Kierra Jackson, a high school junior at East Palo Alto Phoenix Academy, has always had the gift of gab. Whether it be with friends or family, she’s never had a problem saying what’s on her mind. But socializing in school, speaking in class, these were places Kierra often silenced herself, despite excelling academically. It wasn’t until after eighth grade, while attending a summer camp, that Kierra found her voice.

At the Silicon Valley Urban Debate League summer camp, Kierra watched the film The Great Debaters, with Denzel Washington as the inspirational professor and debate coach Melvin B. Tolson. Almost immediately, she felt a desire to join a team of people as passionate as her.

“When you think of debate, you think of politicians. And when you think of politicians, you don’t think of people of color or speaking for yourself,” Kierra says. As a young black woman, she connected the experiences of the film’s characters to her own experiences and decided it was time to speak out on behalf of her community.

Debating facts and figures on pressing issues can be daunting or even tedious, but Kierra saw an opportunity to develop skills that would help her face tough situations. “Just being able to think on spot is a good skill, and using knowledge of the outside world mixed with common sense to make arguments is something I’ve used in competition and in my life in general,” she says, adding that her debate partner, Blanca Valencia, who is Latina, has experienced the world in similar ways. “As women of color, we feel the last two years have taken a toll for the worst. Debate is an outlet to shine a light on important issues.”

Kierra Jackson says she gained control over her voice through the Silicon Valley Urban Debate League. (Photo by Greg Ramar)

Kierra Jackson says she gained control over her voice through the Silicon Valley Urban Debate League. (Photo by Greg Ramar)

A criminal justice system that disproportionately arrests, imprisons and kills people of color. A presidential candidate who has called for the mass deportation of immigrants, whether it be for the color of the skin or their religion. Corporate greed and the pillaging of the earth’s natural resources. All of these topics are discussed by the student members and mentors of the Silicon Valley Urban Debate League (SVUDL), which is part of the National Association for Urban Debate Leagues, a national non-profit organization that reaches middle school and high school-age students through debate to increase their engagement in academics.
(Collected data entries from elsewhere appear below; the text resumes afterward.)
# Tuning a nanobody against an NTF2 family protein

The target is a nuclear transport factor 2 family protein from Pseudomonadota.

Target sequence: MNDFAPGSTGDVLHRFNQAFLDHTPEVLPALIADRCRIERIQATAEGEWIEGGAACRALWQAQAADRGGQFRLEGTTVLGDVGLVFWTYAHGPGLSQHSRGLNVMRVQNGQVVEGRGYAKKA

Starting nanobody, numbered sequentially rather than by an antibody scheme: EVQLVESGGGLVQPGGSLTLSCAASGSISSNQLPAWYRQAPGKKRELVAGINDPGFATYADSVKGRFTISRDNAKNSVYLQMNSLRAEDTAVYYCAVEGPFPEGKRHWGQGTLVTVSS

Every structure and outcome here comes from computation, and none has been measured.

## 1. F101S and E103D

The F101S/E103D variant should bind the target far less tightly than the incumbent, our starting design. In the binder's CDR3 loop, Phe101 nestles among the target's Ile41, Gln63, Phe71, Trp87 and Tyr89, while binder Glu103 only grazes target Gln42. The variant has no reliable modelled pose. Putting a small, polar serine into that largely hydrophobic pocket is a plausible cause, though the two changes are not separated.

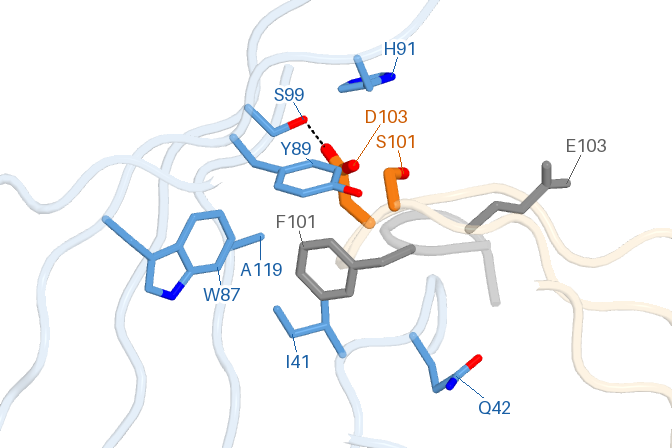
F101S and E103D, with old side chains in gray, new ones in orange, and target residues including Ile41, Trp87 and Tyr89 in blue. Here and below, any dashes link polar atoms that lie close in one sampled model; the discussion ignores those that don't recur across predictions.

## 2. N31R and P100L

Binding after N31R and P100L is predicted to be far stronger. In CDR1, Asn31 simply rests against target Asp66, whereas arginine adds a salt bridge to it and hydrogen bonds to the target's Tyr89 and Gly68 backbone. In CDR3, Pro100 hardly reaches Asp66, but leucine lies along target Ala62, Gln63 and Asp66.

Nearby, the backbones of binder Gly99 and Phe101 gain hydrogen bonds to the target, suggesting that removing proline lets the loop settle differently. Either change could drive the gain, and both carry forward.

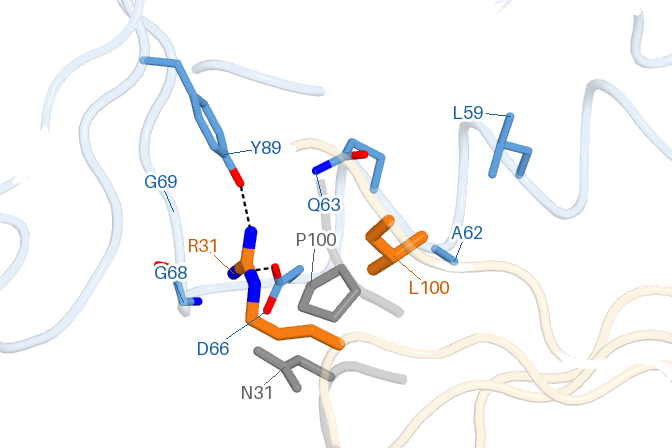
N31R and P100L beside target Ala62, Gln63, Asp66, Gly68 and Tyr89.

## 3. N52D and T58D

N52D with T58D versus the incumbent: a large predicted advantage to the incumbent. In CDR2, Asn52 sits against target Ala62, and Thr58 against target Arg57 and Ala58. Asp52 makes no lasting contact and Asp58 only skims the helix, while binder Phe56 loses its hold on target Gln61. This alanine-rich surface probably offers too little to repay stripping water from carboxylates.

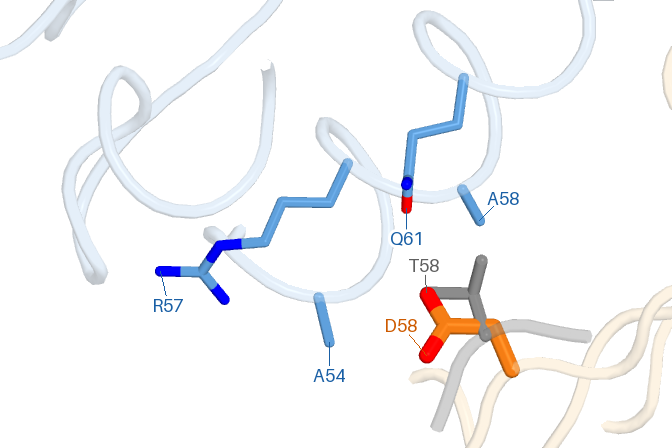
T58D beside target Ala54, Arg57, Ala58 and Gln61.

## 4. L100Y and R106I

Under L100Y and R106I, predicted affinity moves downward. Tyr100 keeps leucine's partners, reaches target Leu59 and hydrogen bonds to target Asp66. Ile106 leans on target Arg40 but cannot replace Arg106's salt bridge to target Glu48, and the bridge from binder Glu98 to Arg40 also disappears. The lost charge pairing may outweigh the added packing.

SVUDL became a nonprofit after piloting two programs in 2014 at Eastside College Preparatory in East Palo Alto and Overfelt High School in East San Jose. It’s now reaching 150 students through their partnering schools, which include: Eastside College Preparatory, Overfelt High School, Oak Grove High School, Silver Creek High School and East Palo Alto Phoenix Academy. SVUDL offers an avenue to youth of color to develop their voice and articulate the inequities they see in society through research. In addition, the students seek to improve the criminal justice system.

“In a world like ours, people of color, people in lower socioeconomic circumstances and, as we see a repeat of history, those with different ideas from mainstream society, are shunned, isolated, oppressed and disenfranchised,” says Trinya Smith, SVUDL’s program director. “In both the legal and political world, our students are unrepresented. SVUDL aims to help shift that.”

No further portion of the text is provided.